Project Summary/Abstract Surfactant deficiency in preterm infants causes the neonatal respiratory distress syndrome (NRDS). NRDS directly causes mortality and morbidity. NRDS also increases the risk of intraventricular hemorrhage, bronchopulmonary dysplasia, and nosocomial infections. The burden of NRDS has been conservatively estimated at 1% of all live births, or 1.4 million neonates globally, with a reported case fatality for untreated NRDS of 57 to 89% in low- and middle-income countries. Although animal-derived surfactants for treating NRDS developed in the 1980s greatly decreased preterm infant morbidity and mortality, fewer than one-third of premature infants receive surfactant treatment (based on surfactant sales). Cost constraints and lack of supply are primary factors for why the remaining two-thirds are not treated. To help fill this need, Molecular Express, Inc. proposes to complete the late stage development and preclinical activities for ME-101, an investigational lung surfactant comprised of the Super Mini-B peptide, which mimics Surfactant Protein B, the protein component primarily responsible for lung surfactant activity, as well as the three-major lipids of natural human lung surfactant. ME-101 is a fully synthetic lung surfactant - i.e., it is not limited by supply as is the case with animal derived products and has significant advantages in being well-defined with consistent activity, product uniformity, and economy of manufacturing over currently marketed animal and synthetic lung surfactants.

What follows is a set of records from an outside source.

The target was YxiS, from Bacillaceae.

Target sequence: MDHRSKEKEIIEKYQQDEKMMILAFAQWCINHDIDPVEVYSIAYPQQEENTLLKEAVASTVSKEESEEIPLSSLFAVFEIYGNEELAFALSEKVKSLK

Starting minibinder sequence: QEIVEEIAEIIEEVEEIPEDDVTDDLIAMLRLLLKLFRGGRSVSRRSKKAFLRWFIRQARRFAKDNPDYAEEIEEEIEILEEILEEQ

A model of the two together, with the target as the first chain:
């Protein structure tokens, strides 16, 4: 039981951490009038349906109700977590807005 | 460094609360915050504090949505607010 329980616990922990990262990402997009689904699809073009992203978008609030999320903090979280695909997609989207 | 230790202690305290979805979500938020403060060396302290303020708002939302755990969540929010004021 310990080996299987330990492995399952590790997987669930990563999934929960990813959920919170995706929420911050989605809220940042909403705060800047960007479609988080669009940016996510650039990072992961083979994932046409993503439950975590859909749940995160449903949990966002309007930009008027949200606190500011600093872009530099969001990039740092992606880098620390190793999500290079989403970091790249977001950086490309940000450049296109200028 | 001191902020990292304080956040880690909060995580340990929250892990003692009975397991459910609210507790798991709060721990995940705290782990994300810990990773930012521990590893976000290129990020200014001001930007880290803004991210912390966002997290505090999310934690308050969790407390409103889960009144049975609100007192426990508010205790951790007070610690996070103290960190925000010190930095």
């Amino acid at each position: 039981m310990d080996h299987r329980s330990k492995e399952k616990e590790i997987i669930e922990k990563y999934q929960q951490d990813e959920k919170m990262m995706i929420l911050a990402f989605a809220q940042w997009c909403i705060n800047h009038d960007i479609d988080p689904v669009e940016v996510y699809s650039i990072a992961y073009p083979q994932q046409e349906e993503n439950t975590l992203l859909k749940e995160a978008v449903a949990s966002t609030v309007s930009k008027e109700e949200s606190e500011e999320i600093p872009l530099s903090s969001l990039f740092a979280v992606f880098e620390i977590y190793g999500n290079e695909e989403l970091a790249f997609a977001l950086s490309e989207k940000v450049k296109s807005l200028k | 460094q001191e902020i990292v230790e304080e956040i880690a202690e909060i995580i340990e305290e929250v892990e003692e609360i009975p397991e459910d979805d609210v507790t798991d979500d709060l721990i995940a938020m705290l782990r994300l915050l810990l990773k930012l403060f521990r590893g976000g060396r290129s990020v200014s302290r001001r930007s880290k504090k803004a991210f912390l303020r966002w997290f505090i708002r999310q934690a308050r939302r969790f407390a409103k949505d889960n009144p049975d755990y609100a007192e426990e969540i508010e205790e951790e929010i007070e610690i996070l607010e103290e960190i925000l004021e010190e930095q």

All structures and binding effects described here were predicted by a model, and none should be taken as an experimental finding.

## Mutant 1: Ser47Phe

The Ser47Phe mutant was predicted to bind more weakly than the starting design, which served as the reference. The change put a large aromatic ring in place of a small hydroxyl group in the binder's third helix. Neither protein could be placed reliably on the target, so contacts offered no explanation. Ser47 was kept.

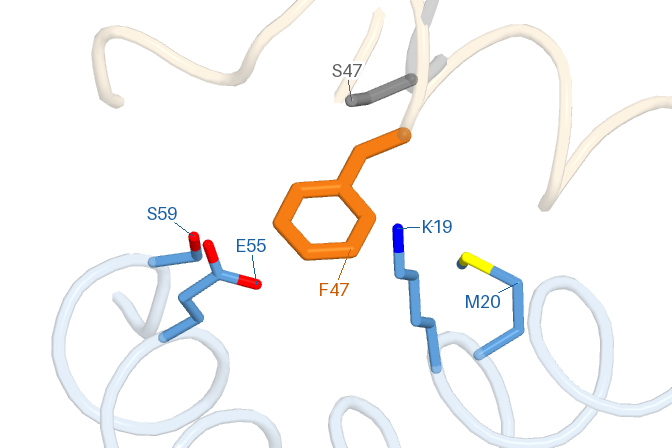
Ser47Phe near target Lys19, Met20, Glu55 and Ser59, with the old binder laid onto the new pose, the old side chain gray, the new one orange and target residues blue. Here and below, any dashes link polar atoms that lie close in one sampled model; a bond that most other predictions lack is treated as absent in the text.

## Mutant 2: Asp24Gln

The primary Aims of this Direct-to-Phase II SBIR application are to establish a commercially viable process for manufacturing and quality control of ME-101, implement a quality management system, produce and release a cGMP lot of ME- 101, perform IND enabling activities, and organize, schedule and conduct a Pre-IND meeting with the FDA to gain final alignment on the clinical studies to demonstrate safety, tolerability, and efficacy. Successful execution of these Aims will advance the development of a synthetic lung surfactant with commercial attractiveness due to advantages over other synthetic surfactants in activity and manufacturing economy. Reduced cost to consumers can potentially translate into broadened surfactant treatment of NRDS and potentially other indications for use thus exerting a significant impact on improving global public health.

项目概要/摘要 早产儿表面活性剂缺乏会导致新生儿呼吸窘迫综合征（NRDS）。 NRDS 直接导致死亡和发病。 NRDS 还会增加脑室内出血的风险， 支气管肺发育不良和医院感染。 NRDS 的负担一直保守 据估计，全球有 140 万新生儿因未经治疗的 NRDS 死亡，占所有活产的 1% 低收入和中等收入国家的这一比例为 57% 至 89%。尽管动物源性表面活性剂可用于治疗 NRDS 20世纪80年代开发的技术大大降低了早产儿的发病率和死亡率，不到三分之一 早产儿接受表面活性剂治疗（基于表面活性剂销售情况）。成本限制和供应不足 是其余三分之二未得到治疗的主要原因。为了帮助满足这一需求，分子快递， Inc.提议完成ME-101的后期开发和临床前活动，ME-101是一种研究性药物 肺表面活性剂由 Super Mini-B 肽组成，模拟表面活性剂蛋白 B（蛋白质成分） 主要负责肺表面活性物质活性，以及​​天然人肺的三大脂质 表面活性剂。 ME-101 是一种全合成肺表面活性剂 - 即，它不像动物那样受到供应限制 衍生产品，并具有明确的显着优势，具有一致的活性、产品均匀性、 与目前市场上销售的动物和合成肺表面活性剂相比，其制造经济性和经济性。主要目标 该直接进入第二阶段 SBIR 应用的目的是建立一个商业上可行的制造和 ME-101的质量控制，实施质量管理体系，生产并发布cGMP批次的ME- 101，执行 IND 授权活动，并与 FDA 组织、安排和举行 IND 前会议， 获得临床研究的最终一致性，以证明安全性、耐受性和有效性。执行成功 这些目标将促进具有商业吸引力的合成肺表面活性剂的开发，因为 在活性和制造经济性方面优于其他合成表面活性剂。降低消费者成本 可以潜在地转化为扩大 NRDS 的表面活性剂治疗以及潜在的其他使用适应症 从而对改善全球公共卫生产生重大影响。